The calibration of the ideological scale can be tackled using party positions from a comparative analysis of party manifests to “calibrate” the left-right scale for an international and longitudinal comparison-a comparison using the same set of criteria to locate a certain party in an identical ideological space, to reveal, whether a certain party moved in one direction on the ideological scale, and also, whether a party labeled “social democratic” in one country occupies the same position ideologically as a party with the same label in a different country. The study by Lowe et al. did exactly this, compiling a data set containing the positions of parties on several ideological and policy scales, as based on the content of their electoral platform and manifest. By design, the scores obtained are comparable over time and across countries, because the coding was done according to the identical standard (Lowe et al., 2011a; Lowe et al., 2011b) . Thus, given the fixed standard by which the manifestos are coded, a shift to the left is really a shift to the left, not just a result of a change in the content and meaning of “left”. The coding scheme defines a fixed ideological scale, on which positions can be located and movements can be discerned.

Regarding the question at hand, when keeping the meaning of “left” constant, as the comparative analysis does, the shift of the parties becomes obvious (cf. Figure 1).

Using the stance of parties toward the free market, with positive values indicating positive stance towards a free market and negative values indicating the a negative stance, Figure 1 illustrates that political parties underwent a secular change: they converged and they moved to the left position of less support for free market principles. Parties’ evaluation of the free market is now much more homogeneous than earlier on, and the evaluation is also more negative than it used to be, i.e. the position of all parties in this issue moved to the left, towards less support for the free market mechanism. The trend towards less support for the free market among parties is also significant: regressing the party positions on time yields a significant negative coefficient. Equivalent results can be obtained for parties’ positions towards labor policy or the state-economy relationship, here to the trend towards more left positions is significant. Given that parties track voter movements, this finding is

Figure 1. Development of party positions on the free market dimension. Remark: data from the manifesto project (Lowe et al., 2011b) , bold line indicates the LOWES-smoother.

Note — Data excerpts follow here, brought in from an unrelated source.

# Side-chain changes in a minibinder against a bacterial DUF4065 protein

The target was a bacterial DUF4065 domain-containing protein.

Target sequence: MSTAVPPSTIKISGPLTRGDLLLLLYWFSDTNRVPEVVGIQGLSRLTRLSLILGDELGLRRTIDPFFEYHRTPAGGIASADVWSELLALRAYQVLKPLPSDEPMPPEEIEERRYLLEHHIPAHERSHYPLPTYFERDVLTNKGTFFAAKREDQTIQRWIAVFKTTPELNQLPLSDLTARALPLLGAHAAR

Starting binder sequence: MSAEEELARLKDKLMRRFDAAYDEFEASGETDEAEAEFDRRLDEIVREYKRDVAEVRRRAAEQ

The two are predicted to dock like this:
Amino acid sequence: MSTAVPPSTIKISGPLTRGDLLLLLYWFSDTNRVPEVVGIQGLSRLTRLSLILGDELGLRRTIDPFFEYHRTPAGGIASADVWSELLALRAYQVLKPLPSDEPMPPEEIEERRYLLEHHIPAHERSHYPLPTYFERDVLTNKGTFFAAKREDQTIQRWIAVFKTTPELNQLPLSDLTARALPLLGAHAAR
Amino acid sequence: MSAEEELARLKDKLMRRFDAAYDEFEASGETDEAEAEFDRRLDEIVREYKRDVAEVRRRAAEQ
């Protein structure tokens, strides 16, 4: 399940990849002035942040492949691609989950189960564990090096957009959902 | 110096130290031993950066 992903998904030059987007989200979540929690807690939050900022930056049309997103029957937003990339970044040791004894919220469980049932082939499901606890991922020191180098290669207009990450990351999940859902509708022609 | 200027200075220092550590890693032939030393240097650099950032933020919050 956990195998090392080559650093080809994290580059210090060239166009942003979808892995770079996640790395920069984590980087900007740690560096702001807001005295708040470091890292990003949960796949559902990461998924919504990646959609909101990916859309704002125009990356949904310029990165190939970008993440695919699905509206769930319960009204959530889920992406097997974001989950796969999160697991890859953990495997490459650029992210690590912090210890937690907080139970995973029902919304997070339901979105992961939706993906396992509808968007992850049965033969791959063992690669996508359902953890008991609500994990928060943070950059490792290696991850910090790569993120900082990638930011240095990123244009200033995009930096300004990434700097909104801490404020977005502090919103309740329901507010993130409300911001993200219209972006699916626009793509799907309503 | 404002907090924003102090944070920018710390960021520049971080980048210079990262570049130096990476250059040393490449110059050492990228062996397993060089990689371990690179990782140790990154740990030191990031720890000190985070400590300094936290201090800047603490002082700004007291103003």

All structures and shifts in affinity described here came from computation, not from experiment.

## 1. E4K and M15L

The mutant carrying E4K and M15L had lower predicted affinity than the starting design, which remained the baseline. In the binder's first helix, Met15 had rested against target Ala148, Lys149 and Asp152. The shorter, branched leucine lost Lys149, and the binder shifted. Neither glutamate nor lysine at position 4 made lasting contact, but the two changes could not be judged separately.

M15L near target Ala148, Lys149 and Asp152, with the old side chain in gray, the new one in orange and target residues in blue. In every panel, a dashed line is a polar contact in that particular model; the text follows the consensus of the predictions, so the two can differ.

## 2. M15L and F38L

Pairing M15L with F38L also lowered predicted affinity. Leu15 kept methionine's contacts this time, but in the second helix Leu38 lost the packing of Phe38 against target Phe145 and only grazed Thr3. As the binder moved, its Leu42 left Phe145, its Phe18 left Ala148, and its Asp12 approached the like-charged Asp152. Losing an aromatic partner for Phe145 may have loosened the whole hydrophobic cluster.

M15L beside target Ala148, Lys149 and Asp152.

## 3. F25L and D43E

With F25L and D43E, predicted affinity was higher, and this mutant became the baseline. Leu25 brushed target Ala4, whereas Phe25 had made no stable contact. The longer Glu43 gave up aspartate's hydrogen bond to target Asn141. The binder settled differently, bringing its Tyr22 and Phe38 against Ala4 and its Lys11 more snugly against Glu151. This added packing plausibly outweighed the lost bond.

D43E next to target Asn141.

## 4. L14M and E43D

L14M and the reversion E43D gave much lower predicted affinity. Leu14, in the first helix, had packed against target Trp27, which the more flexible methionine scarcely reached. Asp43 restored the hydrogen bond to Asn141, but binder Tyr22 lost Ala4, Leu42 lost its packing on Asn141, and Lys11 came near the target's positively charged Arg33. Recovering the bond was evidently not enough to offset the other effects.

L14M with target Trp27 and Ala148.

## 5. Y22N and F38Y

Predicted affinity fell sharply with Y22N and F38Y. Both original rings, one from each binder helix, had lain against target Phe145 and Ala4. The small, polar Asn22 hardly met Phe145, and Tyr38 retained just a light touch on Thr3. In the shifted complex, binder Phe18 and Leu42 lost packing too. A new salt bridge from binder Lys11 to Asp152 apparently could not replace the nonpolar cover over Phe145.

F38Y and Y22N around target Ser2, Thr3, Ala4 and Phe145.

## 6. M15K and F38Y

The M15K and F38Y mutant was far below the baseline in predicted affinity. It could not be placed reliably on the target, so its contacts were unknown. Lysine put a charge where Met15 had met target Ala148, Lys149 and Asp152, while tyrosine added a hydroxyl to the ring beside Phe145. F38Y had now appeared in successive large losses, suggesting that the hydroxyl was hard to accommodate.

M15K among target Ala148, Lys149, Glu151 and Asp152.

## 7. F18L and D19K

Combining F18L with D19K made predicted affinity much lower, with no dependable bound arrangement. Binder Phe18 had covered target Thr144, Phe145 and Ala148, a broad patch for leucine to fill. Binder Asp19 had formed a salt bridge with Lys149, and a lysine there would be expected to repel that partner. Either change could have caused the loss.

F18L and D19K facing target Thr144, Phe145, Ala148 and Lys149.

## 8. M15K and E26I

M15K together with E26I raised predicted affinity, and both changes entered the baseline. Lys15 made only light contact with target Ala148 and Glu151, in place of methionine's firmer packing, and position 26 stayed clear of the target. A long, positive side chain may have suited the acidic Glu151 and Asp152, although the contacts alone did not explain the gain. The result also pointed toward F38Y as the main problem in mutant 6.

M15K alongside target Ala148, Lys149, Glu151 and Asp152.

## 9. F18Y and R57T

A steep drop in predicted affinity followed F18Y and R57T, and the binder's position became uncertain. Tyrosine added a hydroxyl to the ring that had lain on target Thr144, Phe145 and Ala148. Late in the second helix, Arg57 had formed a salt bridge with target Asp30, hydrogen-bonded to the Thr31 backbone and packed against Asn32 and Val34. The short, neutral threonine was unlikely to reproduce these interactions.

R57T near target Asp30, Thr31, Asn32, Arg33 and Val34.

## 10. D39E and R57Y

supportive of the observation presented later on in more detail, viz. that voters and citizens also moved to the left.

What is the development of popular ideology? For those twelve European countries, for which we have a longer time series of data, Figure 2 gives the development of the national mean of citizen’s self-positioning on the left-right-scale, Left Scale, where higher values indicate more left attitudes.

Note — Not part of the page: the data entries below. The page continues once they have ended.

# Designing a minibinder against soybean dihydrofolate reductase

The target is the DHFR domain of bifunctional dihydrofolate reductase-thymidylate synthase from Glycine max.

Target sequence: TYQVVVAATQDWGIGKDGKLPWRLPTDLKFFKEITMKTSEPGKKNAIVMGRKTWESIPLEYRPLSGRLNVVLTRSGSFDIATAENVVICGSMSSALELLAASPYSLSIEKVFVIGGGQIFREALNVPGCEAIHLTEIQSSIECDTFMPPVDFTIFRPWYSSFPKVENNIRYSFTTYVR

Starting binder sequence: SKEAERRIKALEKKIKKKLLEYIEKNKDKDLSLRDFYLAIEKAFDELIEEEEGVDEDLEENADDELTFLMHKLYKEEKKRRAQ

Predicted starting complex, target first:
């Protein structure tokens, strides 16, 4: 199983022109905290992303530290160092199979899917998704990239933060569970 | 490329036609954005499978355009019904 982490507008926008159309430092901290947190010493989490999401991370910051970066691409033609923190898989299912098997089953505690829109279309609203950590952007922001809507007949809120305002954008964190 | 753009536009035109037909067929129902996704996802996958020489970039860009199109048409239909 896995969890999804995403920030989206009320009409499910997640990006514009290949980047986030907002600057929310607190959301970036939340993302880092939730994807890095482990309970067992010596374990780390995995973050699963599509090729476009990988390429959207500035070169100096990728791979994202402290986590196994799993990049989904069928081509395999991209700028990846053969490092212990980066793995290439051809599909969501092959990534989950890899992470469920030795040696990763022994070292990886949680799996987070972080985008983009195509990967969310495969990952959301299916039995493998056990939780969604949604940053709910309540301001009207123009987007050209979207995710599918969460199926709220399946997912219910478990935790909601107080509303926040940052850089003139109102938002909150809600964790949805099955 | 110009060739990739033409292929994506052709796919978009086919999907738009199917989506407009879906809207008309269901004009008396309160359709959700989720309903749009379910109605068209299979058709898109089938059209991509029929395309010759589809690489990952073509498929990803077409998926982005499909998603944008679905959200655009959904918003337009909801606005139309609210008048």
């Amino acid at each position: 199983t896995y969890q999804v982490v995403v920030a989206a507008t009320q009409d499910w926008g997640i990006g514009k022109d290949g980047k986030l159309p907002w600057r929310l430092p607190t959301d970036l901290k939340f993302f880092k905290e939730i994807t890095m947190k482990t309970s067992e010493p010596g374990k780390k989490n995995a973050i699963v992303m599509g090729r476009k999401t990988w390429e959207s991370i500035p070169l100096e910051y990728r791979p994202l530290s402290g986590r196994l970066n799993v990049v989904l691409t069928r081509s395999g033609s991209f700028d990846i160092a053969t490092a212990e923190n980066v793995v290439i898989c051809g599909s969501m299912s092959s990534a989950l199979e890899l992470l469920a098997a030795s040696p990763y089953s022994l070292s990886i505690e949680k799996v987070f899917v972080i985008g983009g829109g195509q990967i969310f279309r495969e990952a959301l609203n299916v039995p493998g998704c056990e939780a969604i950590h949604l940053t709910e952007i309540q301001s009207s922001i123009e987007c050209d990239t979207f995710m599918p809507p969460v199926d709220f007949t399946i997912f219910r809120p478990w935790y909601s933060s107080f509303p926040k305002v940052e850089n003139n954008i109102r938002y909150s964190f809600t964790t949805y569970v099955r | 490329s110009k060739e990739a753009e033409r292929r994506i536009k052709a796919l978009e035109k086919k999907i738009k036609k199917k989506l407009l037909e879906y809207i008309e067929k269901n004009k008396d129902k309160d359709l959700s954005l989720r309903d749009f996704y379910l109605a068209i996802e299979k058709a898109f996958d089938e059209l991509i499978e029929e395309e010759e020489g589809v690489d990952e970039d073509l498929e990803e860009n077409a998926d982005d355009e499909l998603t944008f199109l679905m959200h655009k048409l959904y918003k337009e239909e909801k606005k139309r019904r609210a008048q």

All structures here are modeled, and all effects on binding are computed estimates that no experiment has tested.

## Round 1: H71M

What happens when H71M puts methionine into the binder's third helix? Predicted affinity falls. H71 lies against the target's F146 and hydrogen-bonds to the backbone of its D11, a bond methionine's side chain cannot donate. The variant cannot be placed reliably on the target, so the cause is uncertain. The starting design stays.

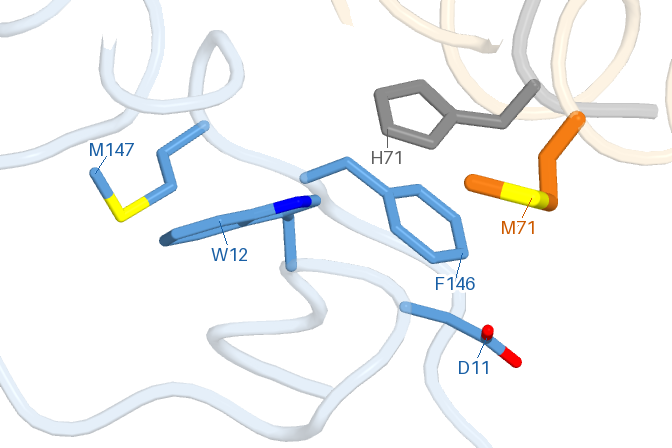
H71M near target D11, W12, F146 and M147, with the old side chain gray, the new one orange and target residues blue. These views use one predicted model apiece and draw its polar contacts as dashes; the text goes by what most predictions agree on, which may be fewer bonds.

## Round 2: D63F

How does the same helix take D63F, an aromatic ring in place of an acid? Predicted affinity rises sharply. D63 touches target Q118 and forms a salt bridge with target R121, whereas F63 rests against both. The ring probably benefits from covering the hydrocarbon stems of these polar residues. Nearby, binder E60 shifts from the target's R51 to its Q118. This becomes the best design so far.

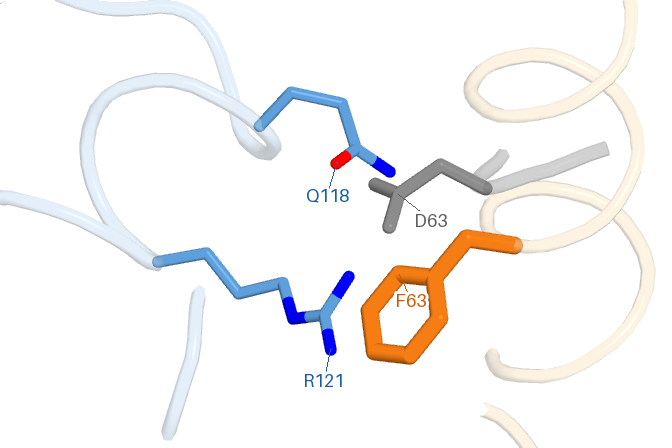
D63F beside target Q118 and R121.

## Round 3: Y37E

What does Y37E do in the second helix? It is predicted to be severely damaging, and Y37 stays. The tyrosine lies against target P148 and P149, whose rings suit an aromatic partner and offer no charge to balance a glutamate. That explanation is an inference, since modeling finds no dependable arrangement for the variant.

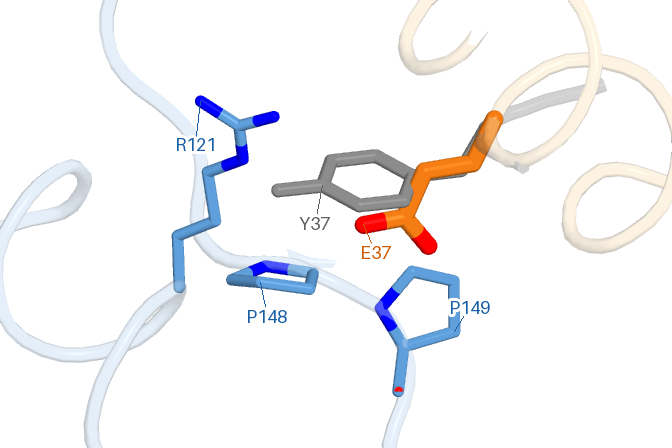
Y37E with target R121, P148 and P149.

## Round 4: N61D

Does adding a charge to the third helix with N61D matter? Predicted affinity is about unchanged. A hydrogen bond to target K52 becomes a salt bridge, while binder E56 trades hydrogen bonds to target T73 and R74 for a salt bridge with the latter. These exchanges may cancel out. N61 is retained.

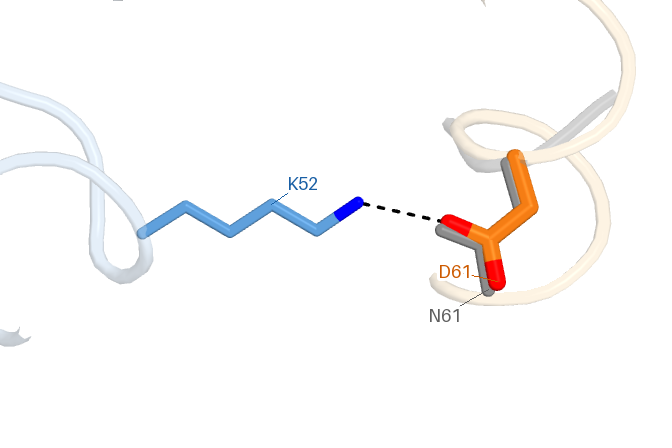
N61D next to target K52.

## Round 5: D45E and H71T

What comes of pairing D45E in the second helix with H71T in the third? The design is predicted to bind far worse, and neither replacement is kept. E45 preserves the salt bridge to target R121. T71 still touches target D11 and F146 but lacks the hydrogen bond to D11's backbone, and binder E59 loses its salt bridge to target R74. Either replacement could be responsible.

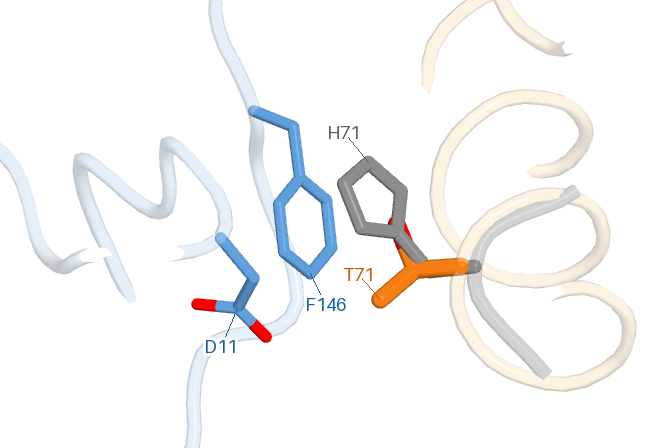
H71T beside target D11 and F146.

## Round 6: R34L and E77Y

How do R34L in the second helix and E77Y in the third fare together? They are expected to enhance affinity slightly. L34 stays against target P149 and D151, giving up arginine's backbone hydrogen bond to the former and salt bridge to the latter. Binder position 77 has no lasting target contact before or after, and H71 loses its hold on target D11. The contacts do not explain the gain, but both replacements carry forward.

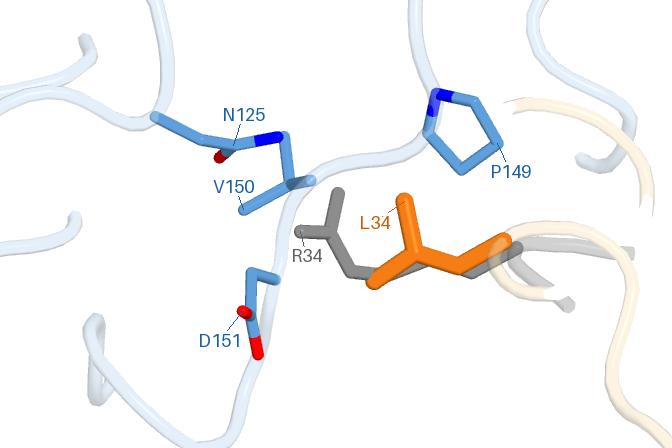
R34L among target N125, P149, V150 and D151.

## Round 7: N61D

The most striking observation is that of an ideological convergence similar to the parties: while the countries were quite heterogeneous in the beginning of the survey period, the 70 s, the country means are by the end of the 90 s more similar then they were ever before. However, this development is not constituting a symmetric funnel, centering on the middle of the scale. While not easily recognizable, the development of average ideology is also trended, and significantly so: per year, the national means move by 0.0175 points to the left. Indeed, much of the variation in the beginning of the period under consideration is due to Italy being significantly more left than the other countries in the sample. Italy is the only case which is persistently drifting to the right in that the mean of the Left-Right-scale moves to the right, which puts Italy’s curve into the middle of the crowd. All other countries are moving to the left. Given the observation of a real shift in party positions, this shift in popular ideology is in all likelihood also a real ideological shift in absolute terms.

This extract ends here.